I'll update the patch to add more documentation on how the bitsets are used and how we end up using them to prevent scheduling of lower priority descendants when reusing containers.

bq. Does it rely on the way priorities are assigned?, the kind of topological sort? When reading this, it seems to block off a large chunk of requests at a lower priority.

Yes, this is intended to block off lower priority requests that are descendents of this vertex in the DAG.

bq. Different code paths for the allocation of a delayed container and when a new task request comes in. Assuming this is a result of attempting to not place a YARN request if a container can be assigned immediately? Not sure if more re-use is possible across the various assign methods.

Yes, we try to assign a requested task to a container immediately before requesting the AMRM layer to reduce churn on the AMRM protocol.  I'll look into reuse opportunities when I put up the revised patch.

bq. The default out of box behaviour will always generate different vertices at different priority levels at the moment. The old behaviour was to generate the same priority if distance from root was the same. Is moving back to the old behaviour an option - given descendent information is now known).

No, this is not possible because of the bug/limitation in YARN.  Before YARN-4789 there is no way to correlate a request to an allocation, so all allocations are lumped by priority.  When they are lumped, YARN only supports one resource request per priority.  So we can't go back to the old multiple-vertices-at-the-same-priority behavior in Tez until we can make different resource requests at the same priority in YARN.

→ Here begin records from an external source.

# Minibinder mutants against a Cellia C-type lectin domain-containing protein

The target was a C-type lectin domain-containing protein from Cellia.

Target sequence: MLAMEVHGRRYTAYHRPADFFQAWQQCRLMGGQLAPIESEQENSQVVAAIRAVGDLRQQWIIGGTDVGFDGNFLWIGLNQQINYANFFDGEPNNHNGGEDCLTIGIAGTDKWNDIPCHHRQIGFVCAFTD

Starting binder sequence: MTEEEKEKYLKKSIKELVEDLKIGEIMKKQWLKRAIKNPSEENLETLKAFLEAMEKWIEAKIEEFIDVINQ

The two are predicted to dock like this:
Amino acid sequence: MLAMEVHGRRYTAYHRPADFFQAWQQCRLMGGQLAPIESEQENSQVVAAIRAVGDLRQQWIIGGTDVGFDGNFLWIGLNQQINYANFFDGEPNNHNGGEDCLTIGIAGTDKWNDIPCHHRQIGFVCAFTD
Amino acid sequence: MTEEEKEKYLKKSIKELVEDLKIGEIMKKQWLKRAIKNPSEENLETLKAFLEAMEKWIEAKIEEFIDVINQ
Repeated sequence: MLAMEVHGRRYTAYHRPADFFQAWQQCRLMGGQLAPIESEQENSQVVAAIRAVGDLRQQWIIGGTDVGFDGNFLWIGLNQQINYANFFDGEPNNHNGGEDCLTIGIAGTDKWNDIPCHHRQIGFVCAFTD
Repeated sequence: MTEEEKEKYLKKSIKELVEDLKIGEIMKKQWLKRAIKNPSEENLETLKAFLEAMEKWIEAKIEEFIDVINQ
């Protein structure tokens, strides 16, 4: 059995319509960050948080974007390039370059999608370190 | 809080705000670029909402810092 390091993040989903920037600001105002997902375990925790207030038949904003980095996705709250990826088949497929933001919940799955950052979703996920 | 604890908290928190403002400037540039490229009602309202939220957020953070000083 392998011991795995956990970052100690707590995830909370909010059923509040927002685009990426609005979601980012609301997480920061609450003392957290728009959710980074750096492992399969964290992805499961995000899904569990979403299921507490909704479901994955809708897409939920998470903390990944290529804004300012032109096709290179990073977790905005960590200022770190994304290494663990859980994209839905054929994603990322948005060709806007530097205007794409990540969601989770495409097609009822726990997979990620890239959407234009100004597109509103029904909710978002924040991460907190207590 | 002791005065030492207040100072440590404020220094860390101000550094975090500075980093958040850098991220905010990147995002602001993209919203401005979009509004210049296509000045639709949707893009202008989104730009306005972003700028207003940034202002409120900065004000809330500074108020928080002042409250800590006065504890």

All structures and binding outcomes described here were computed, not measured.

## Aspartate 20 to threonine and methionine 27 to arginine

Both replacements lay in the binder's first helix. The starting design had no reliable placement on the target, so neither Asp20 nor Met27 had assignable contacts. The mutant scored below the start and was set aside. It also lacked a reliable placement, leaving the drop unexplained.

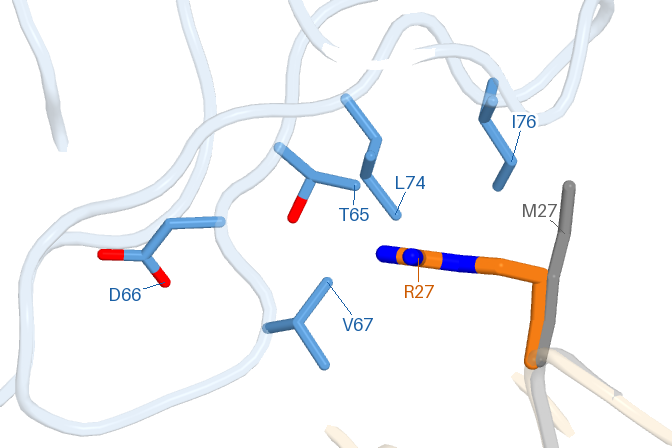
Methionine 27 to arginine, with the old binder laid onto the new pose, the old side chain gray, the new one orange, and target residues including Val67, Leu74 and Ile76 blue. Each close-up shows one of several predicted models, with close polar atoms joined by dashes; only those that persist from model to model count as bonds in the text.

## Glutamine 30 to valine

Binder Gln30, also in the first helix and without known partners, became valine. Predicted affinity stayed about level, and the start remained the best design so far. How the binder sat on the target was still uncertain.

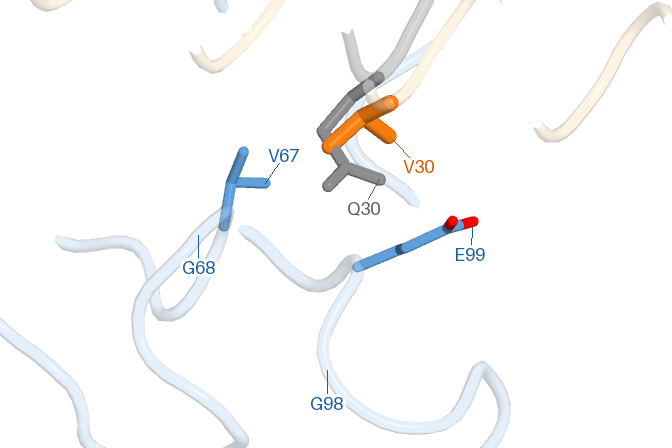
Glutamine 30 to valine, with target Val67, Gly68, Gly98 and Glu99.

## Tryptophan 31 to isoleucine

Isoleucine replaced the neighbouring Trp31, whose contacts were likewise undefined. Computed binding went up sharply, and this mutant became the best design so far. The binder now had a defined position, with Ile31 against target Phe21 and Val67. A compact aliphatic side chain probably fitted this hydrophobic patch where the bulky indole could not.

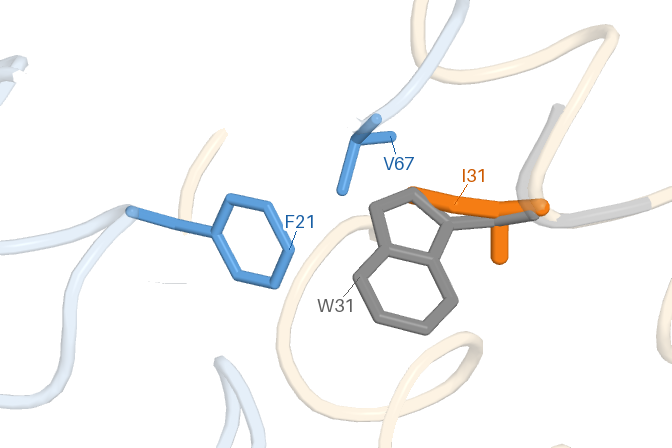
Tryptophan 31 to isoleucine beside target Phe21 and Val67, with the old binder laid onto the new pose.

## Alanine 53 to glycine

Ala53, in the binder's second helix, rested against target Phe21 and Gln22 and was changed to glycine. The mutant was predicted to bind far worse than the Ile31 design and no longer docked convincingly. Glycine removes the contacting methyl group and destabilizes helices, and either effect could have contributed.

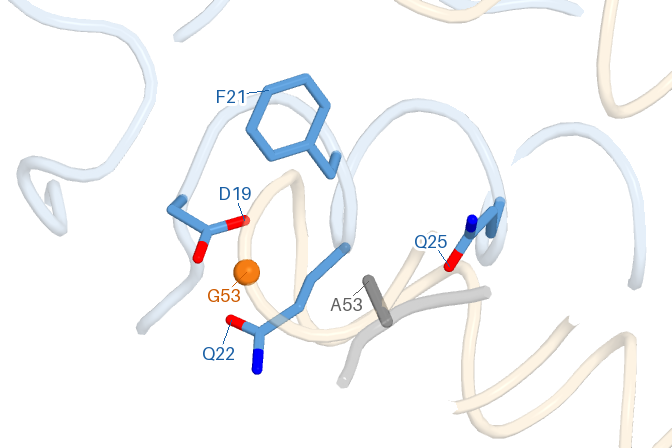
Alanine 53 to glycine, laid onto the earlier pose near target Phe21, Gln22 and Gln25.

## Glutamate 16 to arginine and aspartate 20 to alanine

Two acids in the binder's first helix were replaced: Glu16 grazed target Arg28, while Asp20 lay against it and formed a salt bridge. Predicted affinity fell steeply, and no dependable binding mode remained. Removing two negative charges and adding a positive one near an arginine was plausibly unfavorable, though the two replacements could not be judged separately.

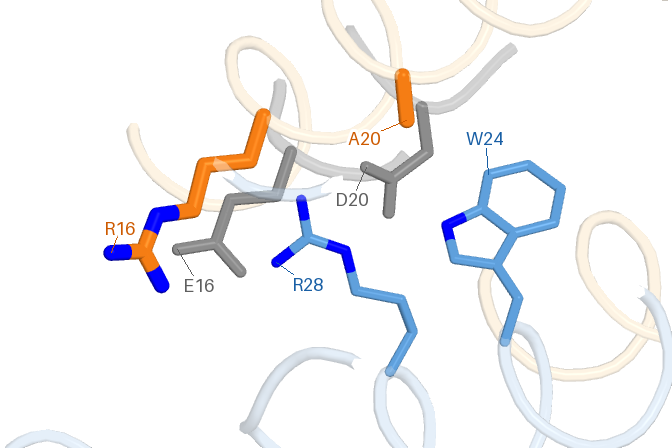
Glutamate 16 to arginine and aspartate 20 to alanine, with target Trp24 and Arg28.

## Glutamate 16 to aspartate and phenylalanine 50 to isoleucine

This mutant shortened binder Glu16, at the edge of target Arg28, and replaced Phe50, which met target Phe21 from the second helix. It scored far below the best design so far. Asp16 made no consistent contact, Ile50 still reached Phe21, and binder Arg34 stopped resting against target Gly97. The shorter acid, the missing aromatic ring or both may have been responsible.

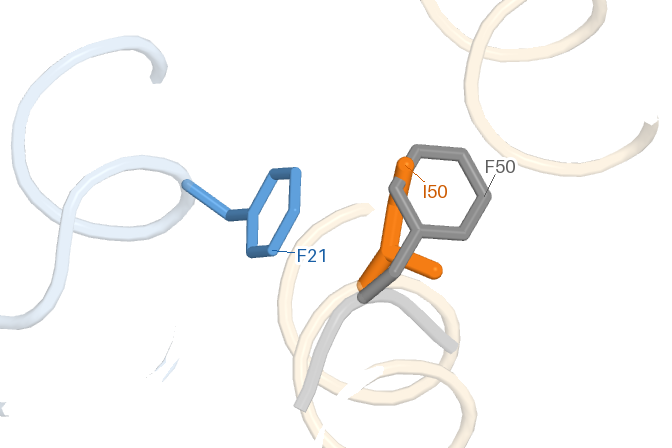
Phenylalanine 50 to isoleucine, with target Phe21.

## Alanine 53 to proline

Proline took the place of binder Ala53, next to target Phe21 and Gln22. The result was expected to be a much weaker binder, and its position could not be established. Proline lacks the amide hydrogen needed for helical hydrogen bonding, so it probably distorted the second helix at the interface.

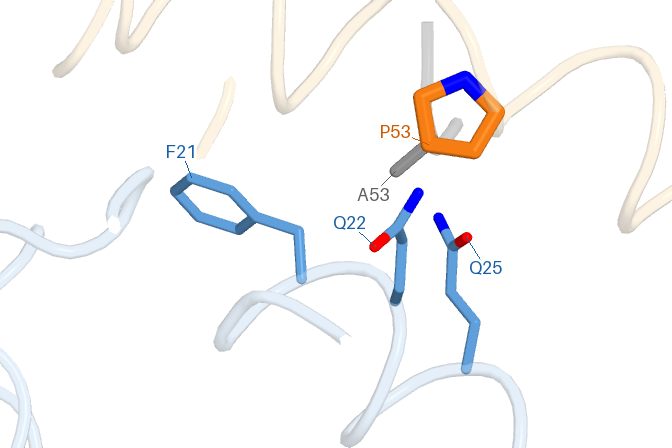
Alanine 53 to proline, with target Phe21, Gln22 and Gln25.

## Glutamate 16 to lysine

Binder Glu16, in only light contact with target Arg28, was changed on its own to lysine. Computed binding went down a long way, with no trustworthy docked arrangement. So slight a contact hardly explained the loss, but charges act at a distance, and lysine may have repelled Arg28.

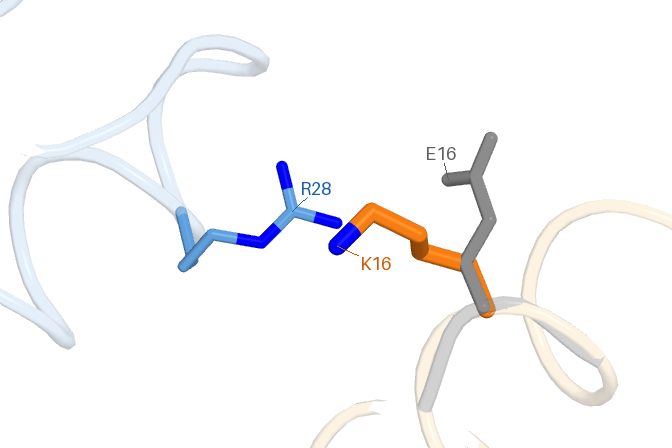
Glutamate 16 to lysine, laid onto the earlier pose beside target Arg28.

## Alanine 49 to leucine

bq. Didn't go into enough details to figure out if an attempt is made to run through an entire tree before moving over to an unrelated tree

Not sure what you mean by tree here -- disconnected parts of the DAG?  If so the scheduler doesn't directly concern itself with whether there is just one tree or multiple trees, it's only concerned about what request priorities are "unblocked" (i.e.: do not have ancestors in the DAG at higher priority that are making requests) and trying to satisfy those, preempting active tasks that are descendants of those requesting tasks if necessary.  TEZ-394 is more along the lines of dealing with separate trees in the DAG, but that's more an effort of assigning priorities properly so the scheduler does the right thing with those priorities.

bq. In tryAssignReuseContainer - if a container cannot be assigned immediately, will it be released?

If it exhausts the levels of retention (i.e.: trying to assign for node, then rack, the any) then yes, assuming that container doesn't then get held for idle session stuff.  The idea here is to be a good citizen on the cluster.  We don't want to hold onto resources we have no idea what to do with since there are often other jobs trying to do things.  I suppose we could make this decision be based on headroom, but as you mentioned headroom is notoriously incorrect at times.  This might be best tackled in a followup JIRA.

Per our offline discussion, it might be better to get this in and then consider reworking the scheduler API.

I'll work on improving the documentation and looking for better code reuse in the container reuse assignment paths.


> DAG-aware YARN task scheduler
> -----------------------------
>
>                 Key: TEZ-3770
>                 URL: https://issues.apache.org/jira/browse/TEZ-3770
>             Project: Apache Tez
>          Issue Type: New Feature
>            Reporter: Jason Lowe
>            Assignee: Jason Lowe
>         Attachments: TEZ-3770.001.patch
>
>
> There are cases where priority alone does not convey the relationship between tasks, and this can cause problems when scheduling or preempting tasks.  If the YARN task scheduler was aware of the relationship between tasks then it could make smarter decisions when trying to assign tasks to containers or preempt running tasks to schedule pending tasks.